_INSTRUCTIONS TO FOLLOW:_ Return every line of the entries that includes the word "backbone".
===== DATA TO EXAMINE =====
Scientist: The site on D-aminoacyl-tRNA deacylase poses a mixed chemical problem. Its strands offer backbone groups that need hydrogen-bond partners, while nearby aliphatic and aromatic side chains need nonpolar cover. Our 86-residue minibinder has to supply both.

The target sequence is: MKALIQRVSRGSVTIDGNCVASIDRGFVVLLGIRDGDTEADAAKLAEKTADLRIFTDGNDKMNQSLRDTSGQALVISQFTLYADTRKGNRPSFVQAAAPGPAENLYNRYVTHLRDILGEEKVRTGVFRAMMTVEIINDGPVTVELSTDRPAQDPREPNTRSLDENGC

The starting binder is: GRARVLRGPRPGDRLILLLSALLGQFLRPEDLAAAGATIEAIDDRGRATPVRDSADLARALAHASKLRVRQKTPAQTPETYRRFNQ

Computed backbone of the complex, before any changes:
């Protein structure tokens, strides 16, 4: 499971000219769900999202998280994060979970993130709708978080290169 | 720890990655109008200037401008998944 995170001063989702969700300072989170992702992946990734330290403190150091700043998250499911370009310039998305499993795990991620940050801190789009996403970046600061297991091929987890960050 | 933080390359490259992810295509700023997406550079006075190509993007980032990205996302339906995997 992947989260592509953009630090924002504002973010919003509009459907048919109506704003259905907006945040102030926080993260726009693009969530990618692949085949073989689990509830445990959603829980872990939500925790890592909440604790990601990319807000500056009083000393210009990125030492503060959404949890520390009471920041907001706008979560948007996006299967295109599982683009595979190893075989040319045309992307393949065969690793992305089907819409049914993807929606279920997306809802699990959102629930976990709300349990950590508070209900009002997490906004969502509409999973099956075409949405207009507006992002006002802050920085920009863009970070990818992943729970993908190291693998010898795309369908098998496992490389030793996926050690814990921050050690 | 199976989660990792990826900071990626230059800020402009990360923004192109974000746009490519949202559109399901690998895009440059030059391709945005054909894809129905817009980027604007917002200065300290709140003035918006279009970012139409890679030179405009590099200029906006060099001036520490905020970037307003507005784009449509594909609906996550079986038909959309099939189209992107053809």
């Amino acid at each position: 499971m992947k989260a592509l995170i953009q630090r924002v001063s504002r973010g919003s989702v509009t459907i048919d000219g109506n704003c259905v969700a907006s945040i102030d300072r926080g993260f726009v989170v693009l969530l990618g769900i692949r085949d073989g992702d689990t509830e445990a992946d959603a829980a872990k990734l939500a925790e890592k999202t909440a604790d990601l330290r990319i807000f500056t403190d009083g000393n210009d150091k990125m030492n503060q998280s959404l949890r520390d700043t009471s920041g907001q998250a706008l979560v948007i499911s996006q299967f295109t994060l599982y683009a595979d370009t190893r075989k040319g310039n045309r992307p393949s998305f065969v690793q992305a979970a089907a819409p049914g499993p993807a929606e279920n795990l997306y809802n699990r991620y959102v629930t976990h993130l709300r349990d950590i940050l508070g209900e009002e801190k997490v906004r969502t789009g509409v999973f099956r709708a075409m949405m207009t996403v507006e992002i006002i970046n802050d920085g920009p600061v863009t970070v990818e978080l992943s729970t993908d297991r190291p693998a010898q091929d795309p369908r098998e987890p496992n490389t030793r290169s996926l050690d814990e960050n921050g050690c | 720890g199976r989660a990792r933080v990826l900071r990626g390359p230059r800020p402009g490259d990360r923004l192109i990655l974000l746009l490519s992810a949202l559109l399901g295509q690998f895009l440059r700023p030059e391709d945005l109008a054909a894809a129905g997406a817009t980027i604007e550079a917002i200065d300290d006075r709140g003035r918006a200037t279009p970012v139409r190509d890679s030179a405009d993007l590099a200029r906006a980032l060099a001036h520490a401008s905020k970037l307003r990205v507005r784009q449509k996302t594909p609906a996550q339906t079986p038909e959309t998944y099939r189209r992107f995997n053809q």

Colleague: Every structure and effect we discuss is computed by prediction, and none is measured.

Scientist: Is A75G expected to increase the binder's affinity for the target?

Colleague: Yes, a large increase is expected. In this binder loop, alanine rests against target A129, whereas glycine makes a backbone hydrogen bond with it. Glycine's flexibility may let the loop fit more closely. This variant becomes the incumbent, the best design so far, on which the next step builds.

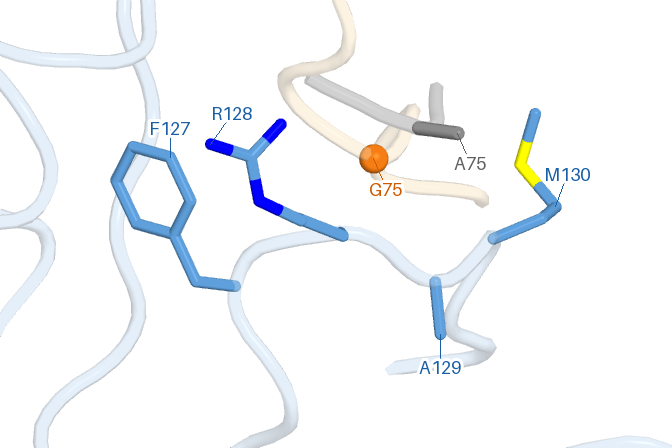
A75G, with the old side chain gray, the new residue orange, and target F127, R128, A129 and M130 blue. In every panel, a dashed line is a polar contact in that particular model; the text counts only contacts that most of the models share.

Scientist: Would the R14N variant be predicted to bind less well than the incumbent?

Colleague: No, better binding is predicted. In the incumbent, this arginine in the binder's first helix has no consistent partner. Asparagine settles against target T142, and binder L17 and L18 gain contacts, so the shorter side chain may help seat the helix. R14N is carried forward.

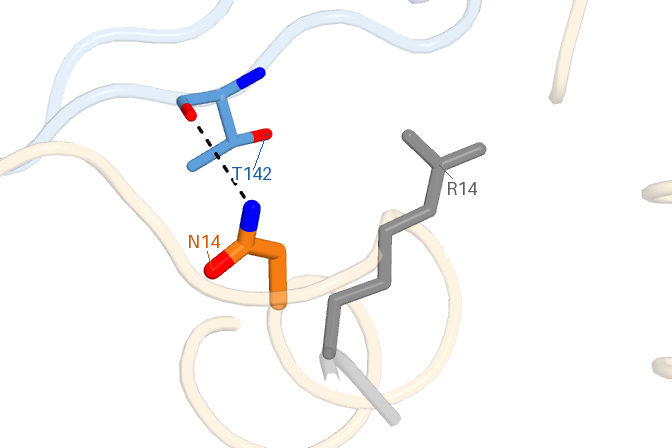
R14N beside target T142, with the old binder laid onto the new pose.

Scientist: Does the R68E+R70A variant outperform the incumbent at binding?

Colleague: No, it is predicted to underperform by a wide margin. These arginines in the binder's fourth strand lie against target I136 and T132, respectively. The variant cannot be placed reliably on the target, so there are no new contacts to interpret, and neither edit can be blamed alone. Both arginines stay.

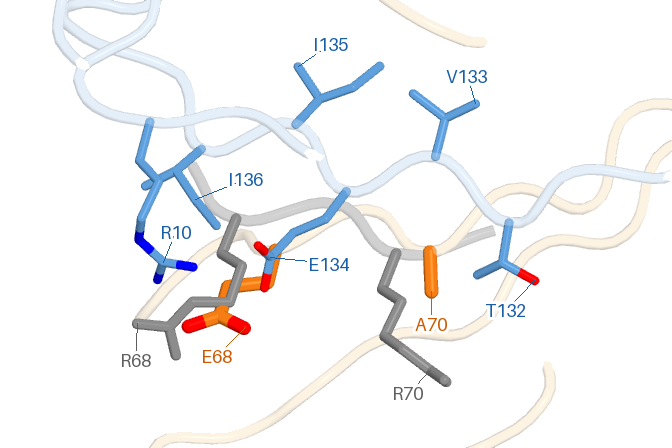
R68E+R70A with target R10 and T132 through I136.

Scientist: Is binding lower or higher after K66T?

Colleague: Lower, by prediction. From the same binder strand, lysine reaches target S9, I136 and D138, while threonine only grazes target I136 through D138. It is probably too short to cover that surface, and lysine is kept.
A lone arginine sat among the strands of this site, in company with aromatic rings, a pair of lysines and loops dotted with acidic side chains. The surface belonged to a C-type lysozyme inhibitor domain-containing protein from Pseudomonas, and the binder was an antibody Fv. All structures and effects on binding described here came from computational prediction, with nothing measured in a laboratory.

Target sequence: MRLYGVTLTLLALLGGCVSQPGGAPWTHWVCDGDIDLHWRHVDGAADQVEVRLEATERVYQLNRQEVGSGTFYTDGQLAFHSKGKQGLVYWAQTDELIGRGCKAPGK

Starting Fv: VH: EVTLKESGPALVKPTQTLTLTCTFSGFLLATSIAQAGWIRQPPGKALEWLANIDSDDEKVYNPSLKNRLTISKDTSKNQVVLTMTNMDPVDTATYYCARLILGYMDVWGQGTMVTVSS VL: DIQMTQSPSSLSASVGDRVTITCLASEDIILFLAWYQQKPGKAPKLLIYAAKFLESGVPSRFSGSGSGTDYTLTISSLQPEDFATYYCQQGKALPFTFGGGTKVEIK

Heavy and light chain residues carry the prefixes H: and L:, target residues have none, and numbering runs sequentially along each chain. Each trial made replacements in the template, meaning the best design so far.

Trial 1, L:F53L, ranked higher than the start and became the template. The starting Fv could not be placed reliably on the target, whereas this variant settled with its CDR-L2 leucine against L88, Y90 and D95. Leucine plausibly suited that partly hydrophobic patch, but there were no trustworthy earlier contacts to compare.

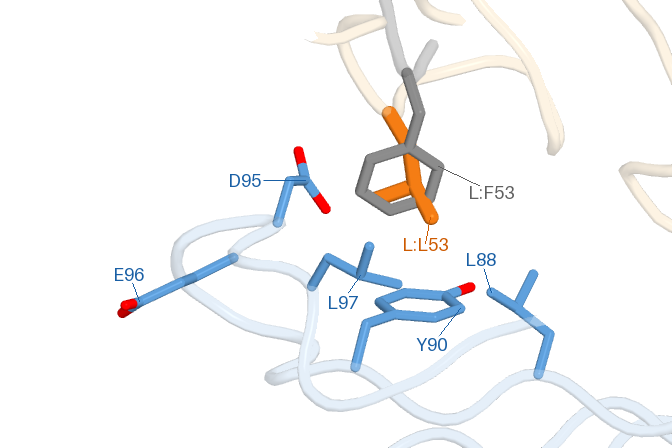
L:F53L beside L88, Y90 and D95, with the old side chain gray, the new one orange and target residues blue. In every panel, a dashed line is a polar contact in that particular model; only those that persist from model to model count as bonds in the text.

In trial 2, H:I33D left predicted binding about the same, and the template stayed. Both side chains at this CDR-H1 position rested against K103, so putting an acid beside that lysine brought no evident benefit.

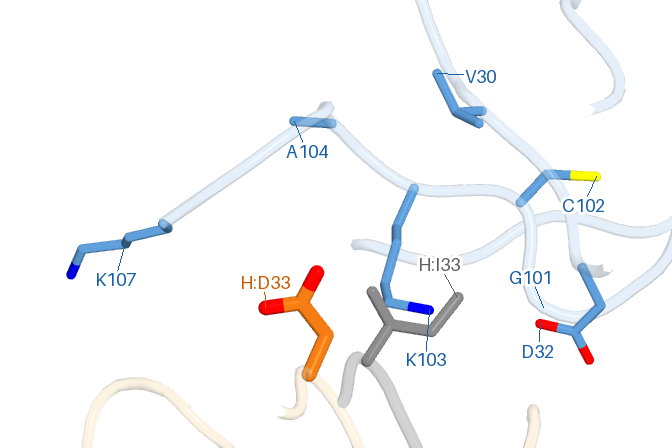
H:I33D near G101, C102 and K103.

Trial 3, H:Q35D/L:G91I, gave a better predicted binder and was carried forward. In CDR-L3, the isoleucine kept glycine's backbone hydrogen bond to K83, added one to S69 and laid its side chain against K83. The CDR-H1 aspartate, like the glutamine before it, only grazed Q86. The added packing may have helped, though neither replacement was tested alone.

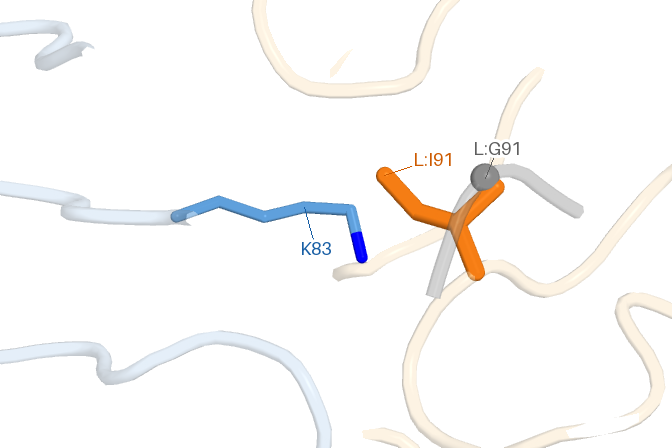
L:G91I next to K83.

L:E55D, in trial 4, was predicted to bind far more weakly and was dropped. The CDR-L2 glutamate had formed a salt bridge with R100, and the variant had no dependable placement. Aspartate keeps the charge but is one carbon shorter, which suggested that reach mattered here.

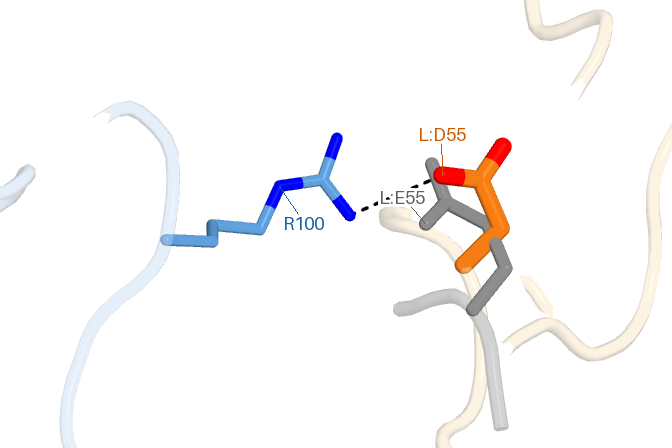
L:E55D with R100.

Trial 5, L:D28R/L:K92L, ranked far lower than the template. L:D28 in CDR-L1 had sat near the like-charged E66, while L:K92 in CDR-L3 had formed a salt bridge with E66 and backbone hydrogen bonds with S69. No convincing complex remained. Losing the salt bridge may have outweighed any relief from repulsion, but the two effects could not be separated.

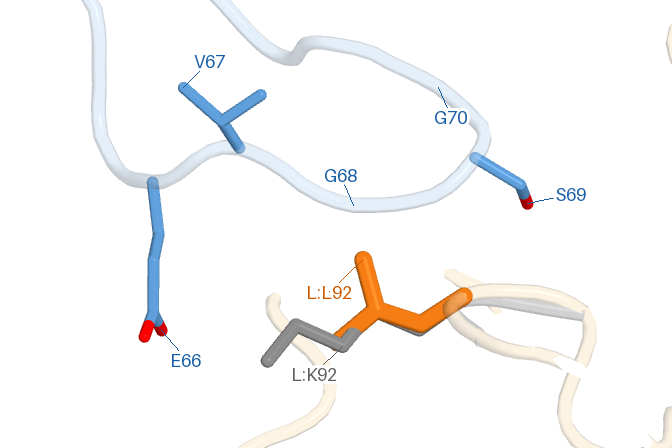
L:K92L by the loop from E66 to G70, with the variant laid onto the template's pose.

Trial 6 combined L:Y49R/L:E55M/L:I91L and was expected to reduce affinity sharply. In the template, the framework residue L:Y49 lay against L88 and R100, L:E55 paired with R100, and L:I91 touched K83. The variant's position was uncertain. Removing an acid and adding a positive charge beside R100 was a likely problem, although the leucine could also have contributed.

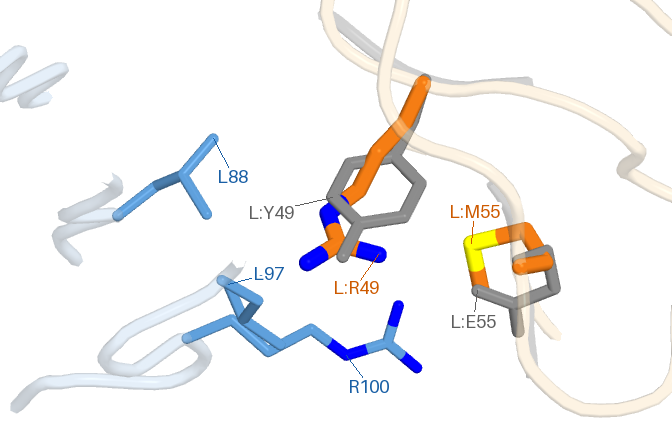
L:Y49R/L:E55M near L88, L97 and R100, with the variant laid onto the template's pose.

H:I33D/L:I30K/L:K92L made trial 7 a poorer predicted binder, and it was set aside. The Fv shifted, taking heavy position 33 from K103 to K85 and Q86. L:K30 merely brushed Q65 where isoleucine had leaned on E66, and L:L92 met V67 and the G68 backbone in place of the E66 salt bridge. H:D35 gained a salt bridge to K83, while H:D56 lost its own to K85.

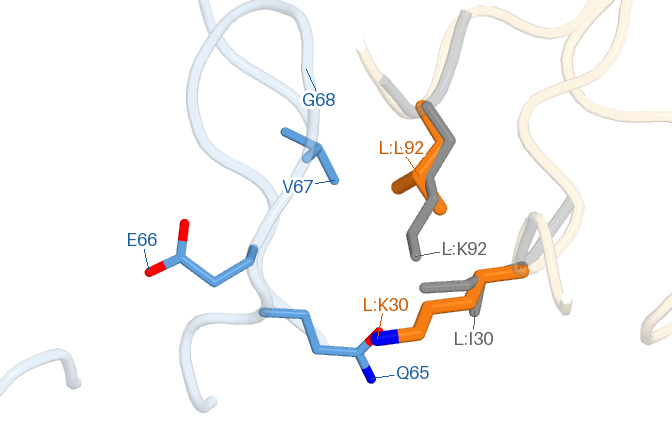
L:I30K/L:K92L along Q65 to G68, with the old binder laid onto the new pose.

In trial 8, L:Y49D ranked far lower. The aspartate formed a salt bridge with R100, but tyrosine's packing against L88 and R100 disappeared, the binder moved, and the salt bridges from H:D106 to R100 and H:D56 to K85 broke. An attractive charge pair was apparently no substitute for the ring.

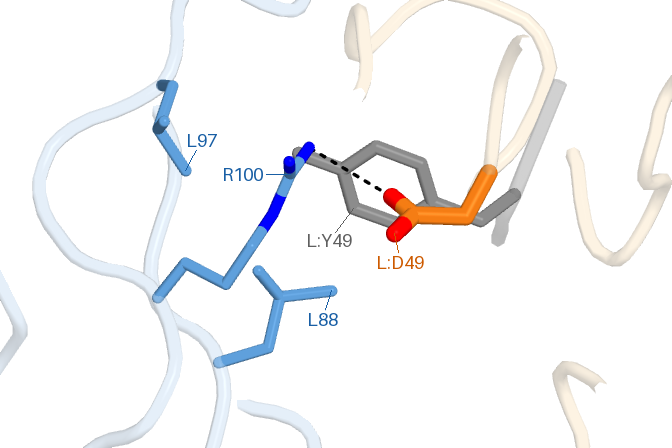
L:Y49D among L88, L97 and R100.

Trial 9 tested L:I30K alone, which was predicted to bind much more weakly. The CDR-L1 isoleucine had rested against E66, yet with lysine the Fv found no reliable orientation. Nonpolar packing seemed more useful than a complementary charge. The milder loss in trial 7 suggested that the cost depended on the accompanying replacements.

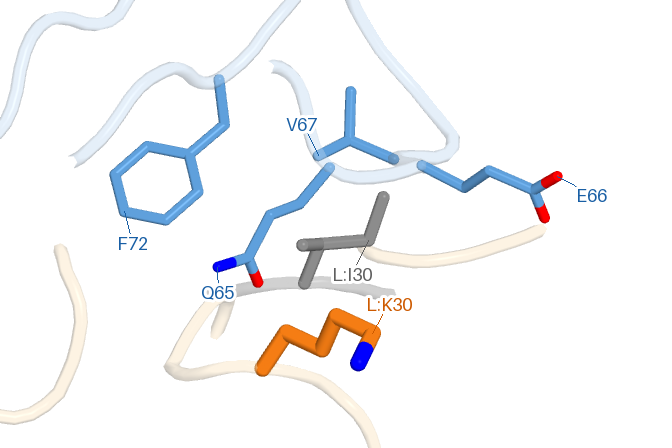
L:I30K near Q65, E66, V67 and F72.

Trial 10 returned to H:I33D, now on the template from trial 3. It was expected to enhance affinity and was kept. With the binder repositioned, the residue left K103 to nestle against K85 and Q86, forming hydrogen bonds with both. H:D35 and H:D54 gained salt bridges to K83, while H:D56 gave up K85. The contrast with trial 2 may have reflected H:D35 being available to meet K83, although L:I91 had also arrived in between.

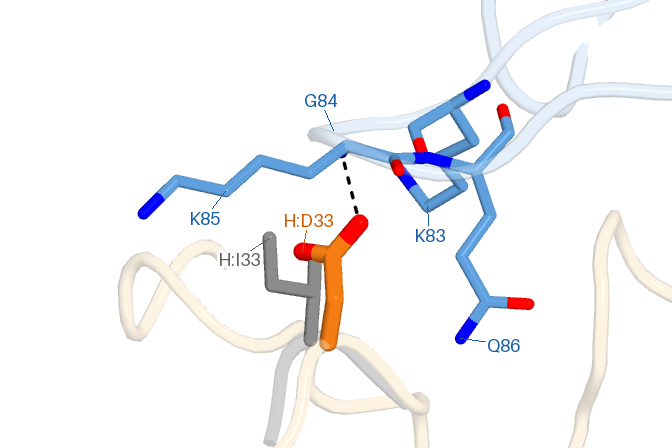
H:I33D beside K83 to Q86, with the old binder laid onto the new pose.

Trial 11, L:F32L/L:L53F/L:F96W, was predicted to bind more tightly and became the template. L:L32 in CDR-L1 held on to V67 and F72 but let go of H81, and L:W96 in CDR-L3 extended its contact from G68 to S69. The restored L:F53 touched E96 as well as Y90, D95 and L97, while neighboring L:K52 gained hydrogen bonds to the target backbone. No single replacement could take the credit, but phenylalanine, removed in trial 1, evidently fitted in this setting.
=====
_SOLUTION FOR THIS TASK:_
Scientist: The site on D-aminoacyl-tRNA deacylase poses a mixed chemical problem. Its strands offer backbone groups that need hydrogen-bond partners, while nearby aliphatic and aromatic side chains need nonpolar cover. Our 86-residue minibinder has to supply both.
Computed backbone of the complex, before any changes:
Colleague: Yes, a large increase is expected. In this binder loop, alanine rests against target A129, whereas glycine makes a backbone hydrogen bond with it. Glycine's flexibility may let the loop fit more closely. This variant becomes the incumbent, the best design so far, on which the next step builds.
Trial 3, H:Q35D/L:G91I, gave a better predicted binder and was carried forward. In CDR-L3, the isoleucine kept glycine's backbone hydrogen bond to K83, added one to S69 and laid its side chain against K83. The CDR-H1 aspartate, like the glutamine before it, only grazed Q86. The added packing may have helped, though neither replacement was tested alone.
Trial 5, L:D28R/L:K92L, ranked far lower than the template. L:D28 in CDR-L1 had sat near the like-charged E66, while L:K92 in CDR-L3 had formed a salt bridge with E66 and backbone hydrogen bonds with S69. No convincing complex remained. Losing the salt bridge may have outweighed any relief from repulsion, but the two effects could not be separated.
H:I33D/L:I30K/L:K92L made trial 7 a poorer predicted binder, and it was set aside. The Fv shifted, taking heavy position 33 from K103 to K85 and Q86. L:K30 merely brushed Q65 where isoleucine had leaned on E66, and L:L92 met V67 and the G68 backbone in place of the E66 salt bridge. H:D35 gained a salt bridge to K83, while H:D56 lost its own to K85.
Trial 11, L:F32L/L:L53F/L:F96W, was predicted to bind more tightly and became the template. L:L32 in CDR-L1 held on to V67 and F72 but let go of H81, and L:W96 in CDR-L3 extended its contact from G68 to S69. The restored L:F53 touched E96 as well as Y90, D95 and L97, while neighboring L:K52 gained hydrogen bonds to the target backbone. No single replacement could take the credit, but phenylalanine, removed in trial 1, evidently fitted in this setting.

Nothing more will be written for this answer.